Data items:
━━━━
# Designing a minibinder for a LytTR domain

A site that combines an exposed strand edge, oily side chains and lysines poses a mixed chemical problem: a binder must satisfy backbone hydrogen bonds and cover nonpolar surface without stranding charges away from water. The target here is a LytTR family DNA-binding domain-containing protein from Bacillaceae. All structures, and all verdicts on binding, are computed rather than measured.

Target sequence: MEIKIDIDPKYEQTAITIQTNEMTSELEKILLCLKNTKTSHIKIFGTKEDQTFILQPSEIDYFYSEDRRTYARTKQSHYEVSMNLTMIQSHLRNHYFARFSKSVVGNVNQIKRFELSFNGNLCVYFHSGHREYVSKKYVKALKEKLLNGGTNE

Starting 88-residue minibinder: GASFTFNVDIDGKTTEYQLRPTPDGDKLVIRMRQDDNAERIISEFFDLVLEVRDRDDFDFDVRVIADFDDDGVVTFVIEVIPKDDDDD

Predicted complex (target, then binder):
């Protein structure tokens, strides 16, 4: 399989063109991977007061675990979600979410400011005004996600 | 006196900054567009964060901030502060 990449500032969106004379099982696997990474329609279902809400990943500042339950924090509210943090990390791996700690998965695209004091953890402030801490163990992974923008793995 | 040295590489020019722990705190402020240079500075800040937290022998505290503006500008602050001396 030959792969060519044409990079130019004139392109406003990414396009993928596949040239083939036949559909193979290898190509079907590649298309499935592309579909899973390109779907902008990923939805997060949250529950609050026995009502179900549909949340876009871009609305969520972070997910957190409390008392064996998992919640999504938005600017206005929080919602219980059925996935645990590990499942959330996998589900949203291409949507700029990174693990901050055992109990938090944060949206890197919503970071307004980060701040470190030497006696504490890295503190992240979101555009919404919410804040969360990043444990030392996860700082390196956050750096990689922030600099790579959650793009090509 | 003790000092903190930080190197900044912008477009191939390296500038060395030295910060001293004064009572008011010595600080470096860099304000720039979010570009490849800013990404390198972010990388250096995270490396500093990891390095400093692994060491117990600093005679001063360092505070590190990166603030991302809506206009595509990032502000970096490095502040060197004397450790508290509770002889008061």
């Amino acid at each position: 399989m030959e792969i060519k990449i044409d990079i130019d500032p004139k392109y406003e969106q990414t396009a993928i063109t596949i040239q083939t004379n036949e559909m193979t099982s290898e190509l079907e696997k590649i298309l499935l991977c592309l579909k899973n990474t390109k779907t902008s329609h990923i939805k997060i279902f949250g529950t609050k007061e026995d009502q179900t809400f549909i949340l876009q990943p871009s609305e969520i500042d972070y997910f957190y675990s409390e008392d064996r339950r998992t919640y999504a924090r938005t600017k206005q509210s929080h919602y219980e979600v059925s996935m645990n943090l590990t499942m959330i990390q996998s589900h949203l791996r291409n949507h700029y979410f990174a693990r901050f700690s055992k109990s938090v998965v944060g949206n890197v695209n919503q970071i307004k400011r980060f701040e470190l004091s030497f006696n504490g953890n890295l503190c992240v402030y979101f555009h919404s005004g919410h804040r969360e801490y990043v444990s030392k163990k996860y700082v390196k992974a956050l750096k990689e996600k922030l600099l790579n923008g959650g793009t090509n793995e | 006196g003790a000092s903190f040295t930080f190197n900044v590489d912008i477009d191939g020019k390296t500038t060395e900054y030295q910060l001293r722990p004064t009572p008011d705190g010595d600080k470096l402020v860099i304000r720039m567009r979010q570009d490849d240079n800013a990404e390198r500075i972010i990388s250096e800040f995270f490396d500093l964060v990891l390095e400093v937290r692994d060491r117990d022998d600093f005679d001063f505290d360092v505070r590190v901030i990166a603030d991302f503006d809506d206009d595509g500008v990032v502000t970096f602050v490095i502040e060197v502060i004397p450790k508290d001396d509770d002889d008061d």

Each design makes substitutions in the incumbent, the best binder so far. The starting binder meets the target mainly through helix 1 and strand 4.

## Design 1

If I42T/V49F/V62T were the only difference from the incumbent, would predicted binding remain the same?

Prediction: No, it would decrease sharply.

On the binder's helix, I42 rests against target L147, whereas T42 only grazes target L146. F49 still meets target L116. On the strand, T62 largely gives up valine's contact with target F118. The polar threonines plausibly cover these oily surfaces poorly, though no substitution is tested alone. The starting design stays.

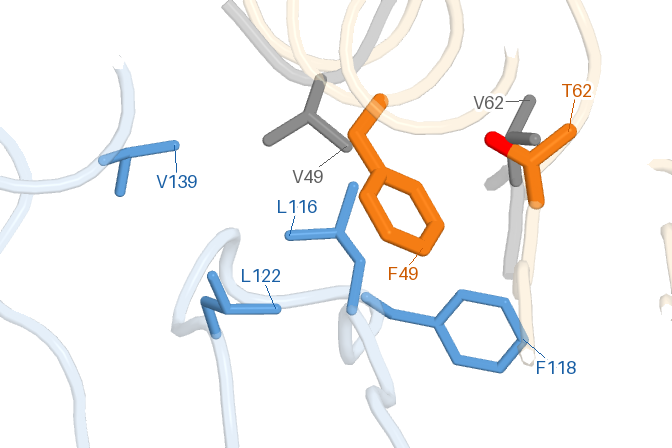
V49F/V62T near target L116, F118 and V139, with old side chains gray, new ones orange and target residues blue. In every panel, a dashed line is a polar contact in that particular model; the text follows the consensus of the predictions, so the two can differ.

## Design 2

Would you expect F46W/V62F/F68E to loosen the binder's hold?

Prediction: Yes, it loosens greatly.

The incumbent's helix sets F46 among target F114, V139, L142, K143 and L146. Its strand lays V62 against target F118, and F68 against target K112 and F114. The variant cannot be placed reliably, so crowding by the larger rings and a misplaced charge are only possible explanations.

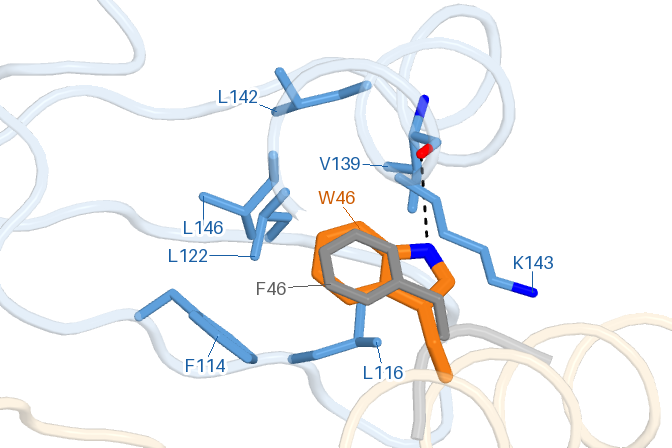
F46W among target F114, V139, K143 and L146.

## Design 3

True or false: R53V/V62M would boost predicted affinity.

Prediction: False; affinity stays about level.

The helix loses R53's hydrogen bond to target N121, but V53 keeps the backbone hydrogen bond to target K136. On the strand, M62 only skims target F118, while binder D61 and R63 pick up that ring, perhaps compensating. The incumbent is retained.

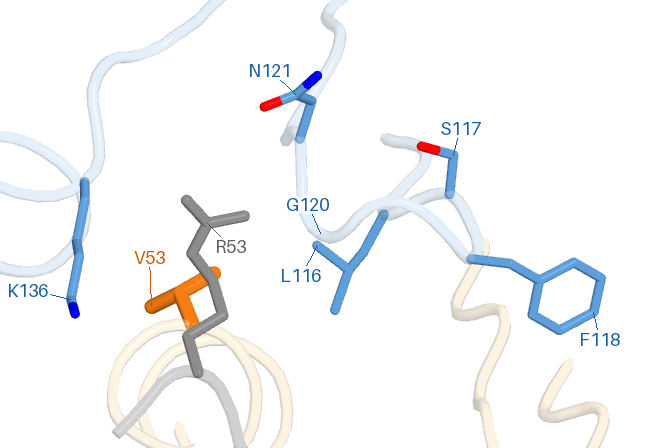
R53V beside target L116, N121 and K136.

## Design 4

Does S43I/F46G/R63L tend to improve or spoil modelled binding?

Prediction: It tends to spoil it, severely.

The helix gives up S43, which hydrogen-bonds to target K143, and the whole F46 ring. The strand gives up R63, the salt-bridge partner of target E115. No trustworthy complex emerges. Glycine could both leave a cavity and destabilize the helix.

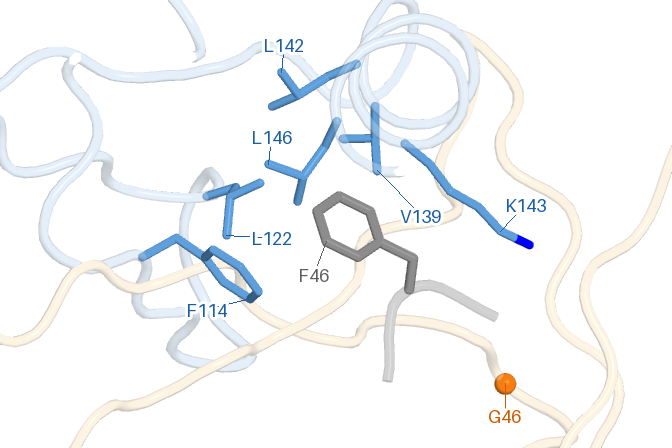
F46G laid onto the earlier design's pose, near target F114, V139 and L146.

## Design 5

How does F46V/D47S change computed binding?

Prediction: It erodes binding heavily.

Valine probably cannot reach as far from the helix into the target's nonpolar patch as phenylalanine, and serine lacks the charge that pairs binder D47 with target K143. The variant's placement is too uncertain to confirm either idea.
━━━━
WHAT YOU HAVE TO DO:
A single figure is required: how many lines above contain the word "complex".

ANSWER SECTION:
2